Collected data:

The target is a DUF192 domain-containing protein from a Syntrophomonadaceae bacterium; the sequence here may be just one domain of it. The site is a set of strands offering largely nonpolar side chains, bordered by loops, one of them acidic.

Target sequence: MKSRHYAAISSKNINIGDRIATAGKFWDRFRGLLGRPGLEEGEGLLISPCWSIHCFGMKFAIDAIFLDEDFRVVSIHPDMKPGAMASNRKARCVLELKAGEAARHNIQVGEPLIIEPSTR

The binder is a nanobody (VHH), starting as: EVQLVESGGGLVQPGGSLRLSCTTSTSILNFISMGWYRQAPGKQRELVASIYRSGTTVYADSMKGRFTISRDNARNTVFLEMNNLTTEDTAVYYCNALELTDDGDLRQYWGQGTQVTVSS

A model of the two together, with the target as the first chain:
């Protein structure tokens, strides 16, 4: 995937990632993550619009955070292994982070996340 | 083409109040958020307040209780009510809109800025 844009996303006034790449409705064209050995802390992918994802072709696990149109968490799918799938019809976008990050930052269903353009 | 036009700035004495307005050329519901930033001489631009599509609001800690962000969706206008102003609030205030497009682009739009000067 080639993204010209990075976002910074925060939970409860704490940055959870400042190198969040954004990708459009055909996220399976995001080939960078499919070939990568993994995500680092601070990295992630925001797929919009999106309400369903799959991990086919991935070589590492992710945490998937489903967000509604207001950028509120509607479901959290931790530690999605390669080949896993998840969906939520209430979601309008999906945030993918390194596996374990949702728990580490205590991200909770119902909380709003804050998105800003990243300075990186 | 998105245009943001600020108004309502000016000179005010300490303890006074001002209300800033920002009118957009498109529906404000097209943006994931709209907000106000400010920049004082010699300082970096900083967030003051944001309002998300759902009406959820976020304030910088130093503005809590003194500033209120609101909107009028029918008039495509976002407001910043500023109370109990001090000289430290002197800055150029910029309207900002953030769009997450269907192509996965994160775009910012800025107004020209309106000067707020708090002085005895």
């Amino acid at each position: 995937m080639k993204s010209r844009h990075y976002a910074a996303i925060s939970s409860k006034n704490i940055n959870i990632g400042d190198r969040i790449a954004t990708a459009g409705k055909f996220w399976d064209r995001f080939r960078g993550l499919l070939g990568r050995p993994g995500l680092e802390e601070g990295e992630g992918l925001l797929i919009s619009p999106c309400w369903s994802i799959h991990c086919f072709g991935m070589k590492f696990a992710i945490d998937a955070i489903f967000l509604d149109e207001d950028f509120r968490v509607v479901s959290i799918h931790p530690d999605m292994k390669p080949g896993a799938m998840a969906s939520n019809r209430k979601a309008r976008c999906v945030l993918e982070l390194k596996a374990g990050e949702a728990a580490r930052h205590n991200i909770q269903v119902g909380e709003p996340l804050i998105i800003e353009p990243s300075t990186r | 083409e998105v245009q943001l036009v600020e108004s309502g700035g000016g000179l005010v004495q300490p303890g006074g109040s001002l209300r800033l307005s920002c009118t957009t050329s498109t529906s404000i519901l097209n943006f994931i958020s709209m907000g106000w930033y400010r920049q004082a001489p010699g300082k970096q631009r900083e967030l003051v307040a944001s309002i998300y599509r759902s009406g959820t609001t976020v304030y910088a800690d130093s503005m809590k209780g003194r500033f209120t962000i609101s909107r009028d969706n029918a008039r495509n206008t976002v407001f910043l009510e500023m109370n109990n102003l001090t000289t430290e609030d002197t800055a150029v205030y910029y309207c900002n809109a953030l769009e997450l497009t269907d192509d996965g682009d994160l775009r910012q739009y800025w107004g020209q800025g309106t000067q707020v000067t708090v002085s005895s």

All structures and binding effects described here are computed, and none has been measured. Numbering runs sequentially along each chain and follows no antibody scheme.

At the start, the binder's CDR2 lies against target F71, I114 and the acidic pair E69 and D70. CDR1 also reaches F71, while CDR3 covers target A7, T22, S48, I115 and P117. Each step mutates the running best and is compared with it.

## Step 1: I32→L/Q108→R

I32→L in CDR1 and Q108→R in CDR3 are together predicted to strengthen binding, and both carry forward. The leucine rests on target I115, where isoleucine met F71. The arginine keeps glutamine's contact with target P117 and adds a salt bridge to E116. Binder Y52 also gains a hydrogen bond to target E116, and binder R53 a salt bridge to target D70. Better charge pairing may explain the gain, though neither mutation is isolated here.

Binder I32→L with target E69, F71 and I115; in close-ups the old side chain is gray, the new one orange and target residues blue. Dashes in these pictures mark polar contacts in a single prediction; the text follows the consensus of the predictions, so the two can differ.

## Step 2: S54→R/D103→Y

Your objective: Transcribe every line of the data, exactly as it stands.

Written answer:
The target is a DUF192 domain-containing protein from a Syntrophomonadaceae bacterium; the sequence here may be just one domain of it. The site is a set of strands offering largely nonpolar side chains, bordered by loops, one of them acidic.

Target sequence: MKSRHYAAISSKNINIGDRIATAGKFWDRFRGLLGRPGLEEGEGLLISPCWSIHCFGMKFAIDAIFLDEDFRVVSIHPDMKPGAMASNRKARCVLELKAGEAARHNIQVGEPLIIEPSTR

The binder is a nanobody (VHH), starting as: EVQLVESGGGLVQPGGSLRLSCTTSTSILNFISMGWYRQAPGKQRELVASIYRSGTTVYADSMKGRFTISRDNARNTVFLEMNNLTTEDTAVYYCNALELTDDGDLRQYWGQGTQVTVSS

A model of the two together, with the target as the first chain:
């Protein structure tokens, strides 16, 4: 995937990632993550619009955070292994982070996340 | 083409109040958020307040209780009510809109800025 844009996303006034790449409705064209050995802390992918994802072709696990149109968490799918799938019809976008990050930052269903353009 | 036009700035004495307005050329519901930033001489631009599509609001800690962000969706206008102003609030205030497009682009739009000067 080639993204010209990075976002910074925060939970409860704490940055959870400042190198969040954004990708459009055909996220399976995001080939960078499919070939990568993994995500680092601070990295992630925001797929919009999106309400369903799959991990086919991935070589590492992710945490998937489903967000509604207001950028509120509607479901959290931790530690999605390669080949896993998840969906939520209430979601309008999906945030993918390194596996374990949702728990580490205590991200909770119902909380709003804050998105800003990243300075990186 | 998105245009943001600020108004309502000016000179005010300490303890006074001002209300800033920002009118957009498109529906404000097209943006994931709209907000106000400010920049004082010699300082970096900083967030003051944001309002998300759902009406959820976020304030910088130093503005809590003194500033209120609101909107009028029918008039495509976002407001910043500023109370109990001090000289430290002197800055150029910029309207900002953030769009997450269907192509996965994160775009910012800025107004020209309106000067707020708090002085005895």
């Amino acid at each position: 995937m080639k993204s010209r844009h990075y976002a910074a996303i925060s939970s409860k006034n704490i940055n959870i990632g400042d190198r969040i790449a954004t990708a459009g409705k055909f996220w399976d064209r995001f080939r960078g993550l499919l070939g990568r050995p993994g995500l680092e802390e601070g990295e992630g992918l925001l797929i919009s619009p999106c309400w369903s994802i799959h991990c086919f072709g991935m070589k590492f696990a992710i945490d998937a955070i489903f967000l509604d149109e207001d950028f509120r968490v509607v479901s959290i799918h931790p530690d999605m292994k390669p080949g896993a799938m998840a969906s939520n019809r209430k979601a309008r976008c999906v945030l993918e982070l390194k596996a374990g990050e949702a728990a580490r930052h205590n991200i909770q269903v119902g909380e709003p996340l804050i998105i800003e353009p990243s300075t990186r | 083409e998105v245009q943001l036009v600020e108004s309502g700035g000016g000179l005010v004495q300490p303890g006074g109040s001002l209300r800033l307005s920002c009118t957009t050329s498109t529906s404000i519901l097209n943006f994931i958020s709209m907000g106000w930033y400010r920049q004082a001489p010699g300082k970096q631009r900083e967030l003051v307040a944001s309002i998300y599509r759902s009406g959820t609001t976020v304030y910088a800690d130093s503005m809590k209780g003194r500033f209120t962000i609101s909107r009028d969706n029918a008039r495509n206008t976002v407001f910043l009510e500023m109370n109990n102003l001090t000289t430290e609030d002197t800055a150029v205030y910029y309207c900002n809109a953030l769009e997450l497009t269907d192509d996965g682009d994160l775009r910012q739009y800025w107004g020209q800025g309106t000067q707020v000067t708090v002085s005895s």

All structures and binding effects described here are computed, and none has been measured. Numbering runs sequentially along each chain and follows no antibody scheme.

At the start, the binder's CDR2 lies against target F71, I114 and the acidic pair E69 and D70. CDR1 also reaches F71, while CDR3 covers target A7, T22, S48, I115 and P117. Each step mutates the running best and is compared with it.

## Step 1: I32→L/Q108→R

I32→L in CDR1 and Q108→R in CDR3 are together predicted to strengthen binding, and both carry forward. The leucine rests on target I115, where isoleucine met F71. The arginine keeps glutamine's contact with target P117 and adds a salt bridge to E116. Binder Y52 also gains a hydrogen bond to target E116, and binder R53 a salt bridge to target D70. Better charge pairing may explain the gain, though neither mutation is isolated here.

Binder I32→L with target E69, F71 and I115; in close-ups the old side chain is gray, the new one orange and target residues blue. Dashes in these pictures mark polar contacts in a single prediction; the text follows the consensus of the predictions, so the two can differ.

## Step 2: S54→R/D103→Y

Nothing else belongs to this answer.